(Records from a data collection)
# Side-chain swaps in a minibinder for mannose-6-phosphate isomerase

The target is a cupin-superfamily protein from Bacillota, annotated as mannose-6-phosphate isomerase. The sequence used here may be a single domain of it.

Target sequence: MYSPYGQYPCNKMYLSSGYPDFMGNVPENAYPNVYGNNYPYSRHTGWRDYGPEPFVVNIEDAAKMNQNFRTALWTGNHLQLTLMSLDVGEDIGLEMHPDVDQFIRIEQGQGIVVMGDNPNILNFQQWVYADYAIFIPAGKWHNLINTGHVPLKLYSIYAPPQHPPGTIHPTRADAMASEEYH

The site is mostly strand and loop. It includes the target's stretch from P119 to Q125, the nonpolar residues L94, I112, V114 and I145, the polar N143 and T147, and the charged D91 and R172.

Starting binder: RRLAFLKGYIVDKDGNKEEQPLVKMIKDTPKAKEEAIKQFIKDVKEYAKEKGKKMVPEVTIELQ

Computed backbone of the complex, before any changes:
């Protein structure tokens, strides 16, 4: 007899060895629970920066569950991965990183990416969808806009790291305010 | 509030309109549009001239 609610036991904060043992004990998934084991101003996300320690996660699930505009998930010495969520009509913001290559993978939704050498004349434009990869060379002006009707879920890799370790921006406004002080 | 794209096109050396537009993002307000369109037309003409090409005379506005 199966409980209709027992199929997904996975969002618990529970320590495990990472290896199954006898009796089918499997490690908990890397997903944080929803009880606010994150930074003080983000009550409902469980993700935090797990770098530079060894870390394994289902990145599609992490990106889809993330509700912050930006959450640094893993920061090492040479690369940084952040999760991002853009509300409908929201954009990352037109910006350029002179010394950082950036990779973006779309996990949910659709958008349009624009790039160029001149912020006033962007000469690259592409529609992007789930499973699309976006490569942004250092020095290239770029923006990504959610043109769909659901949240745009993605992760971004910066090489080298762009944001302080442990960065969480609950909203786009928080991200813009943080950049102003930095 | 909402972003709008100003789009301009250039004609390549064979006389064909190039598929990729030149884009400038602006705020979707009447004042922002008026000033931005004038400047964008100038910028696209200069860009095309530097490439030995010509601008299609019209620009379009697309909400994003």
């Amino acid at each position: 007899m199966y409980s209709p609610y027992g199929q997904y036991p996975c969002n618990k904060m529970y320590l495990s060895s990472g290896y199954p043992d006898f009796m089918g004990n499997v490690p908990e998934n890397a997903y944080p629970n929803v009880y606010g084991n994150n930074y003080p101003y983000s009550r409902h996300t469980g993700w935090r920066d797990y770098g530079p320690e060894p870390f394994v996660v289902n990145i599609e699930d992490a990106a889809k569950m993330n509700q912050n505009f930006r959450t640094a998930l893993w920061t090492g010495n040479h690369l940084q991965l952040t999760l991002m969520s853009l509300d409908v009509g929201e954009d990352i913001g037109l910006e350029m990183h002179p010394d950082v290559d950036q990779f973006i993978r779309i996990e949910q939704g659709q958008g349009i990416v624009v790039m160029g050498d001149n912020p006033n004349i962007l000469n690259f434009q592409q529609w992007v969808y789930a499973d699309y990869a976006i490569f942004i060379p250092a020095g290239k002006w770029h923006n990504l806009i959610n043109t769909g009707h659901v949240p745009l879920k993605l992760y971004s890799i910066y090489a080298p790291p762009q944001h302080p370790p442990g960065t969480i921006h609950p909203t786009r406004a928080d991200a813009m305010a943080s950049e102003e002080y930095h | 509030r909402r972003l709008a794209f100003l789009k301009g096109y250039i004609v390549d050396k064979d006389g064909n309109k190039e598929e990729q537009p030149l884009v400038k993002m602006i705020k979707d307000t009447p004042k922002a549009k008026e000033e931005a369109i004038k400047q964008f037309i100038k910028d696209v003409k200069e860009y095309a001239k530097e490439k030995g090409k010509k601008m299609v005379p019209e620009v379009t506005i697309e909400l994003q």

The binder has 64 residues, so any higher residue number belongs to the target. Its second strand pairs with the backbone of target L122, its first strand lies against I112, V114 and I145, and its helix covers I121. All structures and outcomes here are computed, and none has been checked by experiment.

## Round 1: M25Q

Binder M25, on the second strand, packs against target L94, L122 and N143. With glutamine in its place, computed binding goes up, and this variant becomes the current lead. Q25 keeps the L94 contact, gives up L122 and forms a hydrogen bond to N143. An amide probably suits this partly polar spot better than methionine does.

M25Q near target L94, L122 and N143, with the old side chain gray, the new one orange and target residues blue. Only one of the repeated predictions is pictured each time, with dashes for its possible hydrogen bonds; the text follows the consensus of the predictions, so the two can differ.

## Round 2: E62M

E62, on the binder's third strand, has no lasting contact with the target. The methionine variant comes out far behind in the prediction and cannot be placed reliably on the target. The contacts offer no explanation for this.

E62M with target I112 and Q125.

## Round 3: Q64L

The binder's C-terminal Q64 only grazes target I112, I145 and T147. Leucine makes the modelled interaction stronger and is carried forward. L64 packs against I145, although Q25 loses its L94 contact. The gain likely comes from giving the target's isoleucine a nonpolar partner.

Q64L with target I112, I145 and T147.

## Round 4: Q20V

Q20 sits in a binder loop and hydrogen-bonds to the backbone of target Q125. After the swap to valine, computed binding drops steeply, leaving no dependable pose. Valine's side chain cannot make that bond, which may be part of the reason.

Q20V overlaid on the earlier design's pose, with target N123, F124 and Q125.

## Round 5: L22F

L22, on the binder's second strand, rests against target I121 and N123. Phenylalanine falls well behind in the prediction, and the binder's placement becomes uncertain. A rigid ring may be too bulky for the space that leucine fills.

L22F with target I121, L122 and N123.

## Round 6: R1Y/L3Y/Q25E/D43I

- _YOUR TASK_: All entries above should be duplicated exactly, none omitted.

- _EXPECTED ANSWER_:
# Side-chain swaps in a minibinder for mannose-6-phosphate isomerase

The target is a cupin-superfamily protein from Bacillota, annotated as mannose-6-phosphate isomerase. The sequence used here may be a single domain of it.

Target sequence: MYSPYGQYPCNKMYLSSGYPDFMGNVPENAYPNVYGNNYPYSRHTGWRDYGPEPFVVNIEDAAKMNQNFRTALWTGNHLQLTLMSLDVGEDIGLEMHPDVDQFIRIEQGQGIVVMGDNPNILNFQQWVYADYAIFIPAGKWHNLINTGHVPLKLYSIYAPPQHPPGTIHPTRADAMASEEYH

The site is mostly strand and loop. It includes the target's stretch from P119 to Q125, the nonpolar residues L94, I112, V114 and I145, the polar N143 and T147, and the charged D91 and R172.

Starting binder: RRLAFLKGYIVDKDGNKEEQPLVKMIKDTPKAKEEAIKQFIKDVKEYAKEKGKKMVPEVTIELQ

Computed backbone of the complex, before any changes:
């Protein structure tokens, strides 16, 4: 007899060895629970920066569950991965990183990416969808806009790291305010 | 509030309109549009001239 609610036991904060043992004990998934084991101003996300320690996660699930505009998930010495969520009509913001290559993978939704050498004349434009990869060379002006009707879920890799370790921006406004002080 | 794209096109050396537009993002307000369109037309003409090409005379506005 199966409980209709027992199929997904996975969002618990529970320590495990990472290896199954006898009796089918499997490690908990890397997903944080929803009880606010994150930074003080983000009550409902469980993700935090797990770098530079060894870390394994289902990145599609992490990106889809993330509700912050930006959450640094893993920061090492040479690369940084952040999760991002853009509300409908929201954009990352037109910006350029002179010394950082950036990779973006779309996990949910659709958008349009624009790039160029001149912020006033962007000469690259592409529609992007789930499973699309976006490569942004250092020095290239770029923006990504959610043109769909659901949240745009993605992760971004910066090489080298762009944001302080442990960065969480609950909203786009928080991200813009943080950049102003930095 | 909402972003709008100003789009301009250039004609390549064979006389064909190039598929990729030149884009400038602006705020979707009447004042922002008026000033931005004038400047964008100038910028696209200069860009095309530097490439030995010509601008299609019209620009379009697309909400994003």
């Amino acid at each position: 007899m199966y409980s209709p609610y027992g199929q997904y036991p996975c969002n618990k904060m529970y320590l495990s060895s990472g290896y199954p043992d006898f009796m089918g004990n499997v490690p908990e998934n890397a997903y944080p629970n929803v009880y606010g084991n994150n930074y003080p101003y983000s009550r409902h996300t469980g993700w935090r920066d797990y770098g530079p320690e060894p870390f394994v996660v289902n990145i599609e699930d992490a990106a889809k569950m993330n509700q912050n505009f930006r959450t640094a998930l893993w920061t090492g010495n040479h690369l940084q991965l952040t999760l991002m969520s853009l509300d409908v009509g929201e954009d990352i913001g037109l910006e350029m990183h002179p010394d950082v290559d950036q990779f973006i993978r779309i996990e949910q939704g659709q958008g349009i990416v624009v790039m160029g050498d001149n912020p006033n004349i962007l000469n690259f434009q592409q529609w992007v969808y789930a499973d699309y990869a976006i490569f942004i060379p250092a020095g290239k002006w770029h923006n990504l806009i959610n043109t769909g009707h659901v949240p745009l879920k993605l992760y971004s890799i910066y090489a080298p790291p762009q944001h302080p370790p442990g960065t969480i921006h609950p909203t786009r406004a928080d991200a813009m305010a943080s950049e102003e002080y930095h | 509030r909402r972003l709008a794209f100003l789009k301009g096109y250039i004609v390549d050396k064979d006389g064909n309109k190039e598929e990729q537009p030149l884009v400038k993002m602006i705020k979707d307000t009447p004042k922002a549009k008026e000033e931005a369109i004038k400047q964008f037309i100038k910028d696209v003409k200069e860009y095309a001239k530097e490439k030995g090409k010509k601008m299609v005379p019209e620009v379009t506005i697309e909400l994003q």

The binder has 64 residues, so any higher residue number belongs to the target. Its second strand pairs with the backbone of target L122, its first strand lies against I112, V114 and I145, and its helix covers I121. All structures and outcomes here are computed, and none has been checked by experiment.

## Round 1: M25Q

Binder M25, on the second strand, packs against target L94, L122 and N143. With glutamine in its place, computed binding goes up, and this variant becomes the current lead. Q25 keeps the L94 contact, gives up L122 and forms a hydrogen bond to N143. An amide probably suits this partly polar spot better than methionine does.

M25Q near target L94, L122 and N143, with the old side chain gray, the new one orange and target residues blue. Only one of the repeated predictions is pictured each time, with dashes for its possible hydrogen bonds; the text follows the consensus of the predictions, so the two can differ.

## Round 2: E62M

E62, on the binder's third strand, has no lasting contact with the target. The methionine variant comes out far behind in the prediction and cannot be placed reliably on the target. The contacts offer no explanation for this.

E62M with target I112 and Q125.

## Round 3: Q64L

The binder's C-terminal Q64 only grazes target I112, I145 and T147. Leucine makes the modelled interaction stronger and is carried forward. L64 packs against I145, although Q25 loses its L94 contact. The gain likely comes from giving the target's isoleucine a nonpolar partner.

Q64L with target I112, I145 and T147.

## Round 4: Q20V

Q20 sits in a binder loop and hydrogen-bonds to the backbone of target Q125. After the swap to valine, computed binding drops steeply, leaving no dependable pose. Valine's side chain cannot make that bond, which may be part of the reason.

Q20V overlaid on the earlier design's pose, with target N123, F124 and Q125.

## Round 5: L22F

L22, on the binder's second strand, rests against target I121 and N123. Phenylalanine falls well behind in the prediction, and the binder's placement becomes uncertain. A rigid ring may be too bulky for the space that leucine fills.

L22F with target I121, L122 and N123.

## Round 6: R1Y/L3Y/Q25E/D43I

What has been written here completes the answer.